晚清以后,随着地方军事化的演进,地方社会权力结构发生了深刻的变化。其意义不仅动摇了王朝统治的基础,而且深远地影响着民国社会的转型。孔飞力通过太平天国时期的团练,对18世纪末至19世纪上半叶的军事化做了深入的研究,并且意识到,太平天国运动以后,团练“开始作为县以下官方的行政机关行使职能,承担着保甲的——有时承担着里甲的——职能”,这种绅士领导的团转变为地方政府正式机构的过程,对理解近代中国社会结构的变动具有重要意义。① 邱捷先生关于晚清广东公局的研究,也证实了这一现象的存在。[1]但是,这个转变的过程具体如何,值得进一步探讨。在某种意义上,这个转变就是国家与社会之间调适的过程,包括制度的对接、官绅关系的调整等。因为严重的内忧外患危机,晚清广东团练发展有着连续性的特点,其在区域社会的影响也具有一定的普遍性意义。本文拟以清末广东团练的兴办为视角,具体探讨太平天国运动后地方军事化过程中国家与社会关系调适中所反映出的一些问题,以增进对近代社会转型的了解。

一、清末广东的团练

作为一种民兵组织,团练最早可以追溯到唐代。但晚清以后的团练,其基本精神则直接源于嘉庆年间镇压川楚白莲教起义时的“坚壁清野”、“筑寨练团”经验。[2](P29-30)在广东,19世纪四五十年代的内忧外患危机又一次刺激了团练的勃兴,并使其发展到新的高度。② 19世纪60年代以后,团练的发展一度受到朝廷抑制。由于内忧外患危机未能根本消除,团练作为一种控制基层社会及维护地方秩序的工具而一直维系到清末乃至民国前期。其间每每遇到地方动乱或外患刺激,团练又往往会被官方强调而得以复兴。中法战争期间,海防戒严,警报频传,广东地方官员除了大规模募兵置械外,也大张旗鼓催办团练。据称,仅顺德一县就办成10个团,“可得乡勇五千名”,并于县城设立了团防局。[3](P2432)

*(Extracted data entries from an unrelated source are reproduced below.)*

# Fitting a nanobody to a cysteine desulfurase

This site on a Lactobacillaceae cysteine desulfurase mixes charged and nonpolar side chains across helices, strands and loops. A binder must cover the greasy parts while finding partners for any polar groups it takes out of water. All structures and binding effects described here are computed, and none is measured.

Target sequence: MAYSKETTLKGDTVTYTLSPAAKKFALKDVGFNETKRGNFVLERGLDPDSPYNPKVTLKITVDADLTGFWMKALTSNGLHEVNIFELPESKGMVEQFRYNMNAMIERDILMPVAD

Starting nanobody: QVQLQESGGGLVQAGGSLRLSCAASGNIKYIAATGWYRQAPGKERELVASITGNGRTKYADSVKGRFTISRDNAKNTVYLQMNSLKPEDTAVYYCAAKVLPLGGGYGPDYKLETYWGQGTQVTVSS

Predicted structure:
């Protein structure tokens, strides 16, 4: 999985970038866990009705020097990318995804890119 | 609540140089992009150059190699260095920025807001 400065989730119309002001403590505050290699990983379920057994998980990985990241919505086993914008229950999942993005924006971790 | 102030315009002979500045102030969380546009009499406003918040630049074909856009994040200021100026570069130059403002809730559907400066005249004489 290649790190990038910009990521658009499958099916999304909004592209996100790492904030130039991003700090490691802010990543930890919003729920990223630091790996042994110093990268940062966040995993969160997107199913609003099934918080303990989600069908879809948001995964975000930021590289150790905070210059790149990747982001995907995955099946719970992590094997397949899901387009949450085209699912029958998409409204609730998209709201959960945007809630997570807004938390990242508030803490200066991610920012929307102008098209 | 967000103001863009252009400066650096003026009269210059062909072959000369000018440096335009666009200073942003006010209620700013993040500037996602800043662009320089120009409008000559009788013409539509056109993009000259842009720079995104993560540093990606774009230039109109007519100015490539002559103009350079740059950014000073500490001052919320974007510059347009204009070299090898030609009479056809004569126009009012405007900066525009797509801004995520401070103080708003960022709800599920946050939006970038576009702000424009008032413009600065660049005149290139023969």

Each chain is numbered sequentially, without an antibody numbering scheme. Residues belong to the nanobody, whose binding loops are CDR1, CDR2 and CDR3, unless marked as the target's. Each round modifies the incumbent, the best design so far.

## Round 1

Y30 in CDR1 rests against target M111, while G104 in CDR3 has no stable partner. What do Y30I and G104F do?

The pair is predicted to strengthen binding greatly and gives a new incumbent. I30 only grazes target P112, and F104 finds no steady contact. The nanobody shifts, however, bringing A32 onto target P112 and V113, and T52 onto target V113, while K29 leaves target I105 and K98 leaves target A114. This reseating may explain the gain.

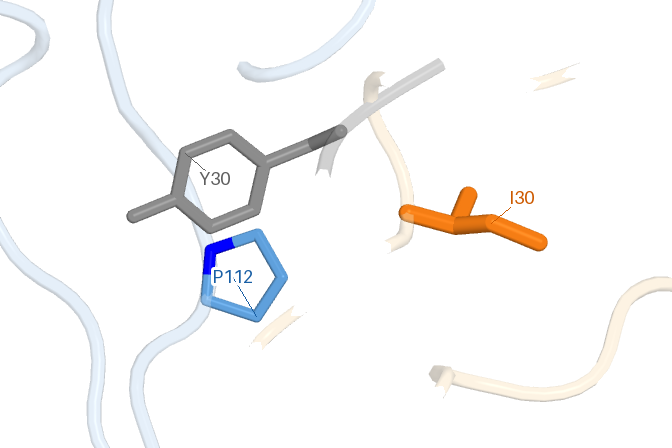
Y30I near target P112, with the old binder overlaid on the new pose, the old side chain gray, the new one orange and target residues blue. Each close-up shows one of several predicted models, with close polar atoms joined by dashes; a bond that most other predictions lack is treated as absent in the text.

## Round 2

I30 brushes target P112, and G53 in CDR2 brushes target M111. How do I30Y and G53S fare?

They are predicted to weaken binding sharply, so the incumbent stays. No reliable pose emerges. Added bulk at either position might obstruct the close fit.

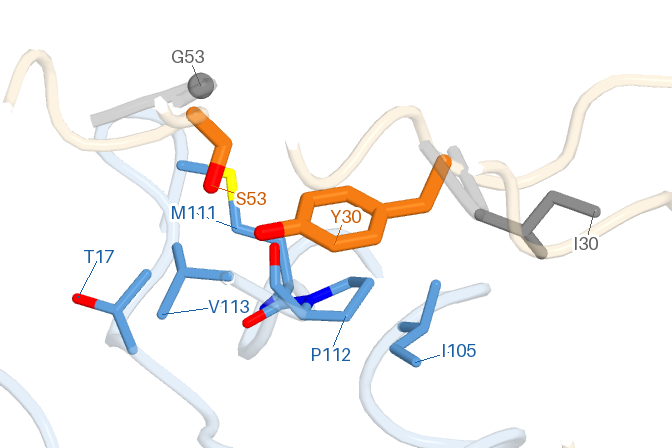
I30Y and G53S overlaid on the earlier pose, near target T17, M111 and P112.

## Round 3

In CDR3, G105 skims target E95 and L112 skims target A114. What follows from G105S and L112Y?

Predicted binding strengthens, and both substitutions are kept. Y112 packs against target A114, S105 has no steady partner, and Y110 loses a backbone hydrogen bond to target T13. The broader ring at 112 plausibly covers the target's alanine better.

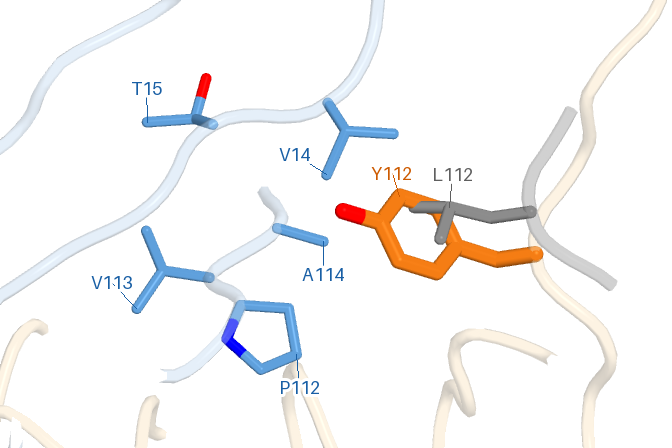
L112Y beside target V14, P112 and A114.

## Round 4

团练既是统治者应对外患的手段之一,也是统治阶级用以纾缓内部危机、抑制社会动乱的惯用手法。光绪四年(1878年)二月,清远人欧就起纠众200多人闯入佛冈厅劫掠,恃众拒捕,当地团练与在城官绅里应外合剿捕匪犯,立下功劳,声名远播。此事大大提高了广东官员办团练的热情,时任两广总督的刘坤一与广东巡抚张兆栋联合告示:“粤东岁饥盗起,地方在在堪虞,唯有认真团练,庶足以资守望。倘遇风鹤之警,官军亦得借助声援”,“官军既难节节设防,全赖团练相为捍卫”,要求“绅民各就地方情形,妥为筹办,自为一团或数村合为一团,签派壮丁,制备器械,并设立团总、团长,以任训练督率之一仪,无事则安耕凿,有事则习战攻”。[4]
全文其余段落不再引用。